Gli orisha

All’atto della creazione del mondo ogni singolo Orisha ricevette in dono l’Ashe (la forza primordiale) conferendogli il potere di controllo sugli esseri e le cose del creato. Sin dal quel tempo ogni orisha si prese carico di una forza differente e specifica della Natura.

Allo stesso modo tutti gli elementi naturali, compresi i quattro fondamentali (terra, fuoco, aria, acqua), sono rappresentati dagli orisha che uniscono in un unico percorso i due distinti universi, quello umano e quello divino.

Oshalà, aria. Di carattere mite e di saldi principi etici, di norma presenta una certa attitudine per questioni di ordine superiore e si rifà alla natura della creazione.

Ogum, associato alla terra. Possiede un’innata tendenza ai problemi dell’ecologia , della salute e della famiglia, rivelando inoltre un forte legame con il mondo artistico.

Yemojà, acqua. Interessata alla salute mentale e fisica, alla fertilità e all’abbondanza.
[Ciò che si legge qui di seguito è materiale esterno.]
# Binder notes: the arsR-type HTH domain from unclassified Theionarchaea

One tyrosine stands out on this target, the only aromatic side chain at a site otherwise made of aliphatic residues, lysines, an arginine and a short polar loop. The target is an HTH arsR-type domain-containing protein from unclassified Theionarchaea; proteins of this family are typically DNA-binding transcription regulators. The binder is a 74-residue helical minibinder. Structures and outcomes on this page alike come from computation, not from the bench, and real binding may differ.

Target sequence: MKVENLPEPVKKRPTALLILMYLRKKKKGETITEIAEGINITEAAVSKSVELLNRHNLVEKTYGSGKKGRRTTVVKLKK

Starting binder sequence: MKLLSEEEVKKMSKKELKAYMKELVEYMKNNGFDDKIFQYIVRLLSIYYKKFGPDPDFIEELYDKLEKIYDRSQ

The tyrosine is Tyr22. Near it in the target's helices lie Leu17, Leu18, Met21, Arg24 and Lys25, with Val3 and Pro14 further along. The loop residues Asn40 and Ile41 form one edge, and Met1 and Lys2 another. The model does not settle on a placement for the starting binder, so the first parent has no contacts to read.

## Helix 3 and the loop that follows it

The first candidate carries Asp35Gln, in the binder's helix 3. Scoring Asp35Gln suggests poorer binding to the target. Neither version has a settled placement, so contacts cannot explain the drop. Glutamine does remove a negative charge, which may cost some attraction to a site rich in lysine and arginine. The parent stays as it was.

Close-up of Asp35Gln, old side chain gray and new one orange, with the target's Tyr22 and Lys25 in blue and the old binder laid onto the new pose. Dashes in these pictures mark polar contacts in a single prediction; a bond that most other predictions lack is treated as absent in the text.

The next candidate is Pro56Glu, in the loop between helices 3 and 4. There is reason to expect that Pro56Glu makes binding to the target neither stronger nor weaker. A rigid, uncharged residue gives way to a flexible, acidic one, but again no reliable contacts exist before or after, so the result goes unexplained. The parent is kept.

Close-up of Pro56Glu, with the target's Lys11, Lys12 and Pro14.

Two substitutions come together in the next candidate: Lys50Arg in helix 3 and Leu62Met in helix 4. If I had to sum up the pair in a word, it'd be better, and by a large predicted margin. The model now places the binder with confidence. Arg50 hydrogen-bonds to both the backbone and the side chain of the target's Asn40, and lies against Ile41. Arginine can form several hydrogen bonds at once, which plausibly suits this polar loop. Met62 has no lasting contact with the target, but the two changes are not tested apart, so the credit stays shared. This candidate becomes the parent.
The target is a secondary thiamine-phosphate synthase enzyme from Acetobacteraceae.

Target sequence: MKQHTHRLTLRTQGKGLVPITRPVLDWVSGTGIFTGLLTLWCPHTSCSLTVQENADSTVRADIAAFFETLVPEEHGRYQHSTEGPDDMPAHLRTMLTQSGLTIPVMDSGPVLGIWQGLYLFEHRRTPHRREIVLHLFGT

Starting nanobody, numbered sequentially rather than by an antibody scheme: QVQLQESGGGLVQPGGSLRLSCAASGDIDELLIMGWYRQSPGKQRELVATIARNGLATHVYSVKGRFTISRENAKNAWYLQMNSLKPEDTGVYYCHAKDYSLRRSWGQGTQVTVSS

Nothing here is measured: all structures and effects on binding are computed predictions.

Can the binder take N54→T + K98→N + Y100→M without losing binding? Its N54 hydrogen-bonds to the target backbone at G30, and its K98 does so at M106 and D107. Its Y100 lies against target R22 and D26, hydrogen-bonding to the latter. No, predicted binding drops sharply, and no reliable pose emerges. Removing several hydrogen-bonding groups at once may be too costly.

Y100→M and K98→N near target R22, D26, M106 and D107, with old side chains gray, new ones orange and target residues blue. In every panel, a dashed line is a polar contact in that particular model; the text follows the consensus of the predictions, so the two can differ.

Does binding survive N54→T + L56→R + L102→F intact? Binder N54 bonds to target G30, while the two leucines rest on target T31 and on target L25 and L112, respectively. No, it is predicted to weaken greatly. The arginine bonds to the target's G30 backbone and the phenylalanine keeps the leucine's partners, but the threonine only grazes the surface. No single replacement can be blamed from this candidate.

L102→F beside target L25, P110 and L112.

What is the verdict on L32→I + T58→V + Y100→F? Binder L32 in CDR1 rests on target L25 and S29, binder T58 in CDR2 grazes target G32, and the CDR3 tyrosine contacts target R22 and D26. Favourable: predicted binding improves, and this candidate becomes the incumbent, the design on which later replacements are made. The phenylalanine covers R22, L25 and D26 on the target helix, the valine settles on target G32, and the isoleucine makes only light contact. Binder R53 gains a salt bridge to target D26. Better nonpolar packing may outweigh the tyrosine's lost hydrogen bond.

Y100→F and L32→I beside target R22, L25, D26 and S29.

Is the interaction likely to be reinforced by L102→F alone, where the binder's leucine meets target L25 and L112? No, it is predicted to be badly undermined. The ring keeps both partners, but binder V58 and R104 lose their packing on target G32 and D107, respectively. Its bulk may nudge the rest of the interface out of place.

Shango, fuoco. Il dio del fulmine è sempre al centro dei processi di trasformazione.

Per chi si occupa di voodoo come religione, ma anche per chi vi si avvicina come dottrina, è necessario possedere un altare su cui collocare i vari simboli che fanno riferimento agli orisha. La religione voodoo intreccia fortemente elementi sincretici ma anche rappresentazioni fisiche di entità spirituali. Questo non solo in ottica di praticità e ortodossia, ma come elemento fondante del voodoo, che fa del feticcio pratica fondante e omaggio alla divinità (come per le icone in ambito cristiano ortodosso). Inoltre l’altare e le rappresentazioni costituiscono la residenza, la ‘casa’ degli orisha. D’altronde il sincretismo con il cattolicesimo ci conferma che le divinità africane erano rappresentate con strumenti di lavoro prettamente umani (l’accetta, il ventaglio, il bastone).

Le statuine (o bamboline, per dirla all’occidentale) più comuni della religione voodoo rappresentano Shango, una figura di uomo a forma di accetta, Eshu, un uomo di ferro con in mano un bastone, e Yemojà, donna ingioiellata e con seno enorme (fertilità).

Ma ogni divinità viene rappresentata (di seguito i nomi sudamericani, per sottolineare la forte congruenza del voodoo nei due continenti): Oxum, divinità dell’acqua dolce, presente nei fiumi e nelle cascate, Yansa, divinità del vento, presente sui monti, Ossaim, divinità delle foglie, Oxossì, divinità della caccia.

La religione degli orisha è legata alla nozione di famiglia. Il culto degli orisha era trasmesso dalle generazioni di famiglie. L’ashe, la forza dell’antenato, dopo la sua morte, ha la facoltà di incarnarsi momentaneamente in uno dei suoi discendenti (per questo il cammino religioso voodoo non è aperto a tutti), durante la possessione e la trance.

La divinità è un antenato divinizzato che durante la vita aveva stabilito connessioni con alcune forze della Natura. Ogni orisha, come in vita, ha delle passioni, delle tendenze e anche comportamenti nei cui confronti provocano la collera. Divinità passionali, che in cambio di adeguati omaggi, intervengono per aiutare l’Essere Umano nella attività umane di ogni giorno. Amore, ma anche cose più piccole, come la propiziazione di un’automobile prima di un viaggio.